Samson Occom was a native American who was less convinced that the
American Revolution was a good cause. He insisted that the war was the work of the
devil.

9. Writing revolution: Poetry, drama, fiction.

Jupiter Hammon (1711–1806?) and Phillis Wheatley (1753–1784) were two African
American poets that inaugurated the writing revolution. Hammon published a
broadside, Evening Thought: Salvation by Christ, With Penitential Cries, a series of
twenty-two quatrains, in 1760, and then a prose work, Address to the Negroe: In the
State of New York, in 1787. His poetry used to have the argument that black people
must reconcile themselves to the institution of slavery and his writings were towards
the white audience. We could say that Hammon and Wheatley´s poetry deferred to
white patrons and audience and subtly made a claim for dignity, even equality – that,
in short, combined Christian humility with a kind of racial pride.

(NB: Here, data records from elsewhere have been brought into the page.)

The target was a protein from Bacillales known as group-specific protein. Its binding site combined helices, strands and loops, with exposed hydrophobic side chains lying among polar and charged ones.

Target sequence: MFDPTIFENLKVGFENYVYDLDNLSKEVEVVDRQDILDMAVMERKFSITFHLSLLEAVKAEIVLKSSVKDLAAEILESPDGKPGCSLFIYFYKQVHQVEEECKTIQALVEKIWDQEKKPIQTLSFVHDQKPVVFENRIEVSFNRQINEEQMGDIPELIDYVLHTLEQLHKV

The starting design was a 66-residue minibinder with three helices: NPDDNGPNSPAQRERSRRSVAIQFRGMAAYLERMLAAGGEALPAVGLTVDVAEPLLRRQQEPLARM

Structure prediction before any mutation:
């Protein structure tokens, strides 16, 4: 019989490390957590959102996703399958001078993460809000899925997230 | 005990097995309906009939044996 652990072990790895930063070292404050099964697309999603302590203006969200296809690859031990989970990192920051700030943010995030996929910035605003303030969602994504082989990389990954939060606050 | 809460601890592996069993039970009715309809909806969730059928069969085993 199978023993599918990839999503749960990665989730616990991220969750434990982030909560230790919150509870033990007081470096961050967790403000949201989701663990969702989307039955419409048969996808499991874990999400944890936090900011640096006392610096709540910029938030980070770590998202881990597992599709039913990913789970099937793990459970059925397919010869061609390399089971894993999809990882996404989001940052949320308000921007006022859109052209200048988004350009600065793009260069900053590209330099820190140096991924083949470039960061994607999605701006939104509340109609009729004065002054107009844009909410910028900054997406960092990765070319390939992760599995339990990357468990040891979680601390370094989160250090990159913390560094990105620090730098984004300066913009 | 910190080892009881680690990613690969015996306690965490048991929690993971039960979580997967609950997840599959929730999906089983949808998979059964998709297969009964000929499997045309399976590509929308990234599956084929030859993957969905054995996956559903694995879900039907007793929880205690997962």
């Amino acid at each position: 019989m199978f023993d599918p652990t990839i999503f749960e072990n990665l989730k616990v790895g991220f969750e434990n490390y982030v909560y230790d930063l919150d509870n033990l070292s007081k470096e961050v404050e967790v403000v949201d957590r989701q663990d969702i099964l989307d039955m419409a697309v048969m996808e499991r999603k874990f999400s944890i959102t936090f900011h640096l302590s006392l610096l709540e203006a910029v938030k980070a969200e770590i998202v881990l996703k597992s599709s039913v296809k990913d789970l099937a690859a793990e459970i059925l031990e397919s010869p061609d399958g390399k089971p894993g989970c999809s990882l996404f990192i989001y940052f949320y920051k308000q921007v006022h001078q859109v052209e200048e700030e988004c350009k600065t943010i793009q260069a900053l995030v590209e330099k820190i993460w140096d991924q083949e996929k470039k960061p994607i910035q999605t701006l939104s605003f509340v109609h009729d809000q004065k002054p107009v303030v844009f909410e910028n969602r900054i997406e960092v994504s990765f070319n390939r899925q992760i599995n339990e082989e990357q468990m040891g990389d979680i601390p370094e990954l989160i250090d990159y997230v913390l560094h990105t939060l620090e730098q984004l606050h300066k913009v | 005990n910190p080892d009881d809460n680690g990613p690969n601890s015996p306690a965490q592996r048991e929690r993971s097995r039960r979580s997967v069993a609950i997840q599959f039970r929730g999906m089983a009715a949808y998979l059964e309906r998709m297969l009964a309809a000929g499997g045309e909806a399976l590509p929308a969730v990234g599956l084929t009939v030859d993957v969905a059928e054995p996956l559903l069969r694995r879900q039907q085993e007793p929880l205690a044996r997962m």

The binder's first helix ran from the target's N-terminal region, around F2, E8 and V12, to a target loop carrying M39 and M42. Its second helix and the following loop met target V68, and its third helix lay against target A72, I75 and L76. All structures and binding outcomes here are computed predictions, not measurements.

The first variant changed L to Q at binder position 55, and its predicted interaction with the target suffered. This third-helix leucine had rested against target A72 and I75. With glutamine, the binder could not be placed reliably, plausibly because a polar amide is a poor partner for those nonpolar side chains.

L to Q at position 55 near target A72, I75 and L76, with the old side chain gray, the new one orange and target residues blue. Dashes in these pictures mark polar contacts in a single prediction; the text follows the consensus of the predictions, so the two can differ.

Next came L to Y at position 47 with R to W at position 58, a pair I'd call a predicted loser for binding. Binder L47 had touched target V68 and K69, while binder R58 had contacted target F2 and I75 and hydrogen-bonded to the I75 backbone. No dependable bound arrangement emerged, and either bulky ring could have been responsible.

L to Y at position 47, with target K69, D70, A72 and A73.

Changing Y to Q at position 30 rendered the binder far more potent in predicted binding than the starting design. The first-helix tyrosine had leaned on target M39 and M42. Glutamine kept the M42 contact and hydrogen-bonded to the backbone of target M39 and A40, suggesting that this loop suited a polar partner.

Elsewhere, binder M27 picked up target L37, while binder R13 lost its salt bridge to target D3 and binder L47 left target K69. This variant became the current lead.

On the other hand, white poets, like Philip Freneau (1752–1832), Timothy Dwight
(1752–1817), and Joel Barlow (1754–1826) set out to explore and celebrate the new
republic in verse. Freneau was probably the most accomplished, he turned his
interests in a more political and less Anglophile direction. Dwight wrote much and
variously, including some attacks on slavery in both prose and verse. However, Joel
Barlow focused his works in patriotic poems, attacking the monarchism and
imperialism of Europe.

Another important fact is that the first American novel, The Power of Sympathy
(1789) by William Hill Brown (1765–1793) was published anonymously because it
deals with a contemporary scandal of incest and suicide. Other important novels
were Charlotte Temple (1794) by Susanna Haswell Rowson (1762–1824), and The
Coquette; or, The History of Eliza Wharton (1797) by Hannah Webster Foster (1758–
1840). It is important to mention that most of these works were written with moral
purpose. The only one writer that mentions different things at this time was Charles
Brockden Brown (1771–1810), using the rights of women, sensational elements
such as murder, insanity, sexual aggression, and preternatural events with brooding
explorations of social, political, and philosophical questions.